Sophie had risen to take Svetelina’s chair for her, to rise and leave, when a patrol of soldiers marched in. They stood back out of the way to permit them passage.

“Have there been any strangers in here?” barked the sergeant of the patrol. “They might have been wearing military trousers, but were pretty unkempt.”

“No, soldier, no strangers in here,” said the pretty serving girl. “Only locals.”

Sophie had told her that they had moved in after their mother had died, and hoped she would keep an eye out for his poor papa. Therefore, Herr Müller was not a stranger, in her eyes.

“Are you certain?”

“Of course I am certain, and don’t you go bullying me, Wilhelm Martin, just because you have a uniform. Herr Müller might know. Herr Müller, have you seen any strangers around?”

“I keep myself to myself, and don’t take account of any strangers,” grunted Dmitriy. “And I take my shotgun to dirty travellers and their whores creeping about my place.”

“And where is your place?” asked the sergeant.

“Why, everyone knows that,” grumbled Dmitry. “It’s a half an hour in the motor vehicle, up the ridge.”

“The old Steiner place,” nodded the serving wench. “A bit of work needed on it. My young man is always ready to do odd jobs at the weekends.”

Dmitry grunted and nodded.

“He’ll be at it half a year,” he said.

“Well, perhaps it will be less, he is a hard worker,” said the girl.

“Well, here’s some on account, and he’d better arrive early,” said Dmitry, giving her paper money. It disappeared into her bosom. The sergeant moved on, disgusted.

“Them!” said the girl. “Always nosy about things that are none of their business. But he seems to be after prowlers.”

“He’ll have a job,” said Dmitry. “One of them fell in the old well.”

That would go around, and give the army something to do.

 

They walked to the railway platform, and sat down, not hurrying or making a display of themselves. They occasioned very little interest, and when the train pulled into the station, they got on, Sophie apologising for her cumbersome ‘fishing rods.’

They had paid for their tickets, and might show them to the inspector, and kept themselves to themselves at the longer wait at the big station in the capital.

“I thought we might go right on into Svardovia,” said Dmitry, in a low voice. “I considered having Sebastian pull the communications cord once we had got through the cutting, but that would bring too much attention, we could not just leave the train.”

“It’s not as if there was Victorina to worry about, after all,” said Sophie.

Their plans were to be somewhat disrupted.

After the capital, there was another halt before the border crossing, through the mountains, but the train waited, and continued to wait.

And then there were soldiers pouring onto the train.
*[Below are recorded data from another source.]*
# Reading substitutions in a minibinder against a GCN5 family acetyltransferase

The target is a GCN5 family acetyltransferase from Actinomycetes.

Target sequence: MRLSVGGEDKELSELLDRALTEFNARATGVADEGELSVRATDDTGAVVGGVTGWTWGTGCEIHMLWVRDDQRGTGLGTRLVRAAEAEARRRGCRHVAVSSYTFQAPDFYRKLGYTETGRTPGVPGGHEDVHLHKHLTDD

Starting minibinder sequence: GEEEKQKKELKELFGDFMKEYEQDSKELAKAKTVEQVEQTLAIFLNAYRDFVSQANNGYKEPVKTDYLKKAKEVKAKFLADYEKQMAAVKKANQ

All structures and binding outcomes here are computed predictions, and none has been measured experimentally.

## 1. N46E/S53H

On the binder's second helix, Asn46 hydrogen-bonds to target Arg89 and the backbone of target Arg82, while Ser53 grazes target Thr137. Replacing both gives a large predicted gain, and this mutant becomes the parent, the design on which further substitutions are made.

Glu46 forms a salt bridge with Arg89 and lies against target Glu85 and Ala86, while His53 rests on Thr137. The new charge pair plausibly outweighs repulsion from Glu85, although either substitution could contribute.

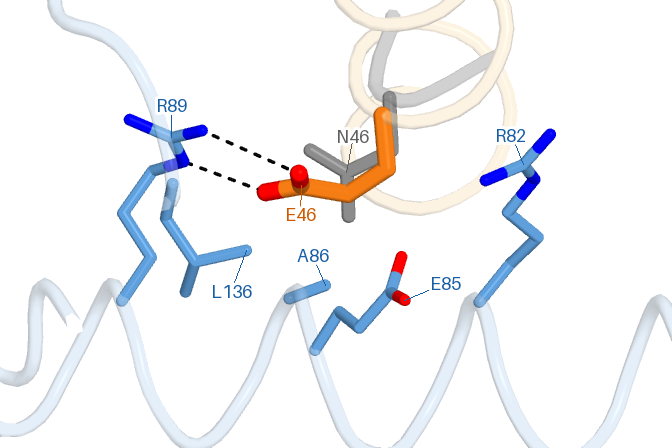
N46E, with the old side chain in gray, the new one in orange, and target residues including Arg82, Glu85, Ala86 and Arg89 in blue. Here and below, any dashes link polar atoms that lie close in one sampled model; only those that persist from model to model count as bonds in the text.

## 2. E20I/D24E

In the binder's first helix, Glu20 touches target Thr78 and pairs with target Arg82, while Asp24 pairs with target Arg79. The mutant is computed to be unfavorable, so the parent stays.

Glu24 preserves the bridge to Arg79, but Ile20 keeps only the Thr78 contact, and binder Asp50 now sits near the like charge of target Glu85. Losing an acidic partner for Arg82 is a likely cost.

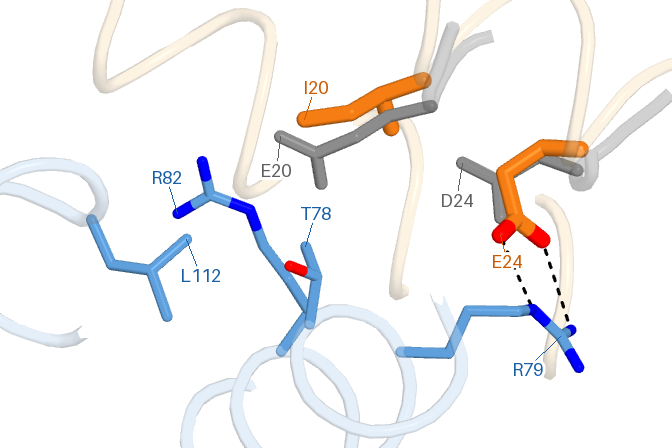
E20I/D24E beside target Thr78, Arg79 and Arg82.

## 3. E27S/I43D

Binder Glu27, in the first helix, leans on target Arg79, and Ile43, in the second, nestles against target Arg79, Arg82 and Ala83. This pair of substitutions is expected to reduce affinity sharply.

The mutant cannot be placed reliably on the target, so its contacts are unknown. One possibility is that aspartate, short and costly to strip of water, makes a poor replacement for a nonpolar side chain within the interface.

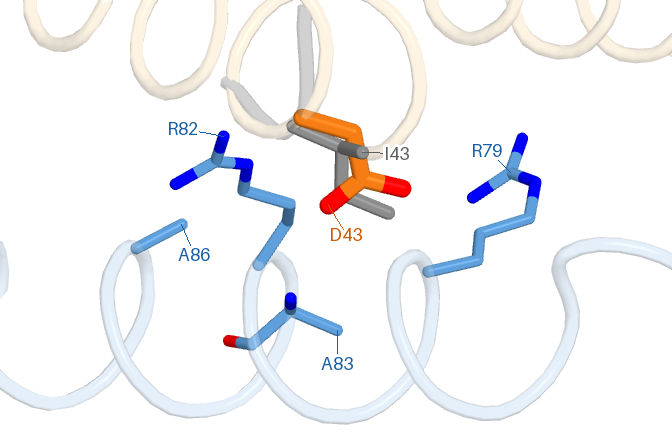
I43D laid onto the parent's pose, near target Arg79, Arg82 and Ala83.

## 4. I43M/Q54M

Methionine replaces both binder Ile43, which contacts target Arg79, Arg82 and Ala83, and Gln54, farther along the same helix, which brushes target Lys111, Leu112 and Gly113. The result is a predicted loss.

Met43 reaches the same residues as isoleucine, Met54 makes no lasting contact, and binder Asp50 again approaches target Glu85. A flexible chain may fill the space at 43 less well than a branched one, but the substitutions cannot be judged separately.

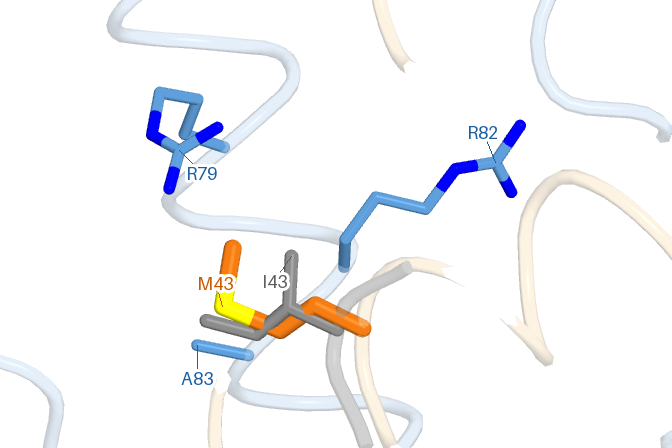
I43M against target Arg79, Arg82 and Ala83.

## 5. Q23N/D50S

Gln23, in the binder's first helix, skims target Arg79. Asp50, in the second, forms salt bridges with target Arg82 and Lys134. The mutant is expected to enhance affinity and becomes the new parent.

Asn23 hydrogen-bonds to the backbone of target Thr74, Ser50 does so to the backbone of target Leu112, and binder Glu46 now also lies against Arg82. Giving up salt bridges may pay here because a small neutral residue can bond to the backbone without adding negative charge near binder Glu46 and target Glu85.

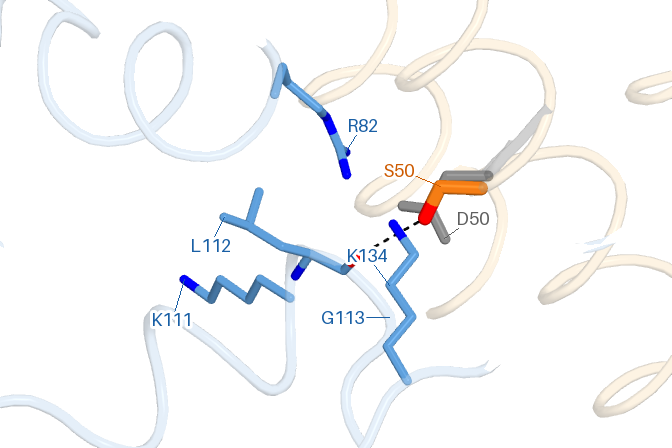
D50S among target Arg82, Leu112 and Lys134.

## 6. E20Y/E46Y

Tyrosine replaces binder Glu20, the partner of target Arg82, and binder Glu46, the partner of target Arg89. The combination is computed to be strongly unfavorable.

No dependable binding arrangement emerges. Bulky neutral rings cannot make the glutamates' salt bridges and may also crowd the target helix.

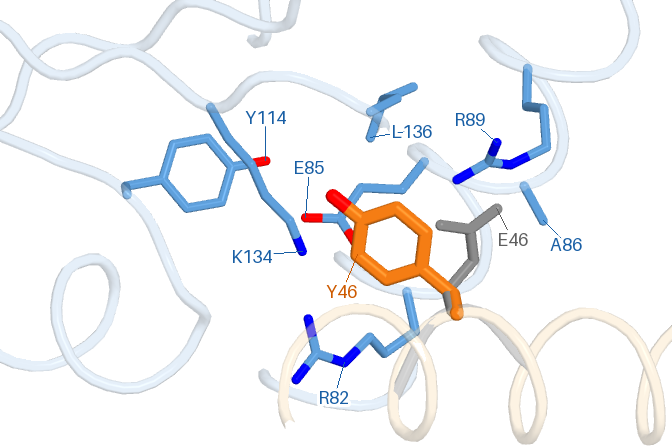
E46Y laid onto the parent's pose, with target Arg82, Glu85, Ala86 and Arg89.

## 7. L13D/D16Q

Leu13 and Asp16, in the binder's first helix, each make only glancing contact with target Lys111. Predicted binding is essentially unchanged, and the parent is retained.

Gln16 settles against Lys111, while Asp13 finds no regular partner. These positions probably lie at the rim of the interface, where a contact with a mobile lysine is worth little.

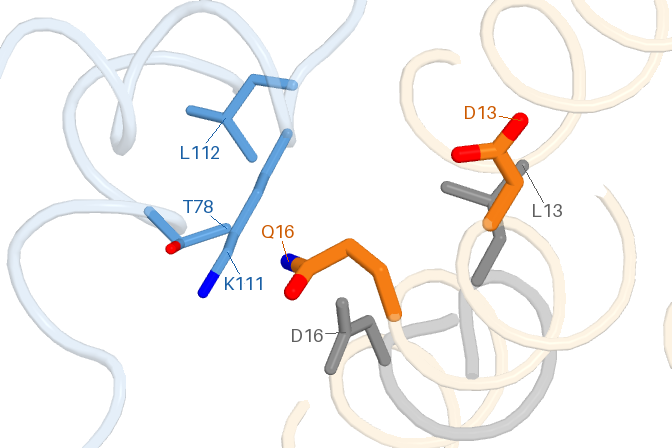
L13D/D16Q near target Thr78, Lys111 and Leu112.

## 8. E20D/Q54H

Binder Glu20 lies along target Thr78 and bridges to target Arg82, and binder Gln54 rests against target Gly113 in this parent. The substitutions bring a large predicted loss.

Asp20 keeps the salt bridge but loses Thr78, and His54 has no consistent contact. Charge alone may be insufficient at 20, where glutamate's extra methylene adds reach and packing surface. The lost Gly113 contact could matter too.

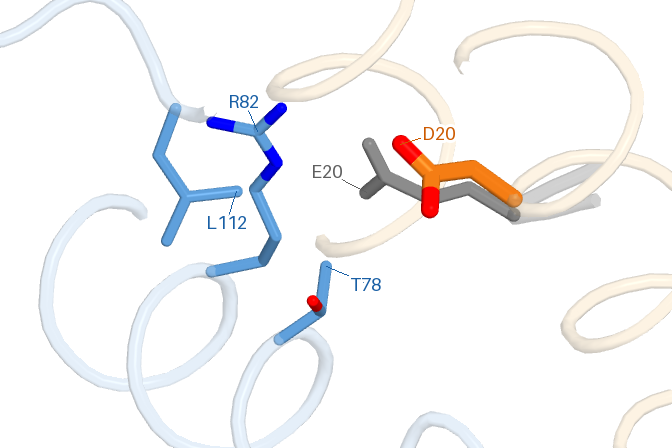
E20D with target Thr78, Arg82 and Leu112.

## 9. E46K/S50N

Sophie stifled a gasp.

“Attention!” cried a soldier in a stentorian voice. “You are to take your hand luggage and leave the train immediately! Do not pause. Anything you leave might be lost, so move down the carriage in a orderly fashion!”

There was nothing to do but obey; and like the other passengers, they milled about on the small platform. The train shunted off onto a siding; and down the line came striding a small army of Gargantua.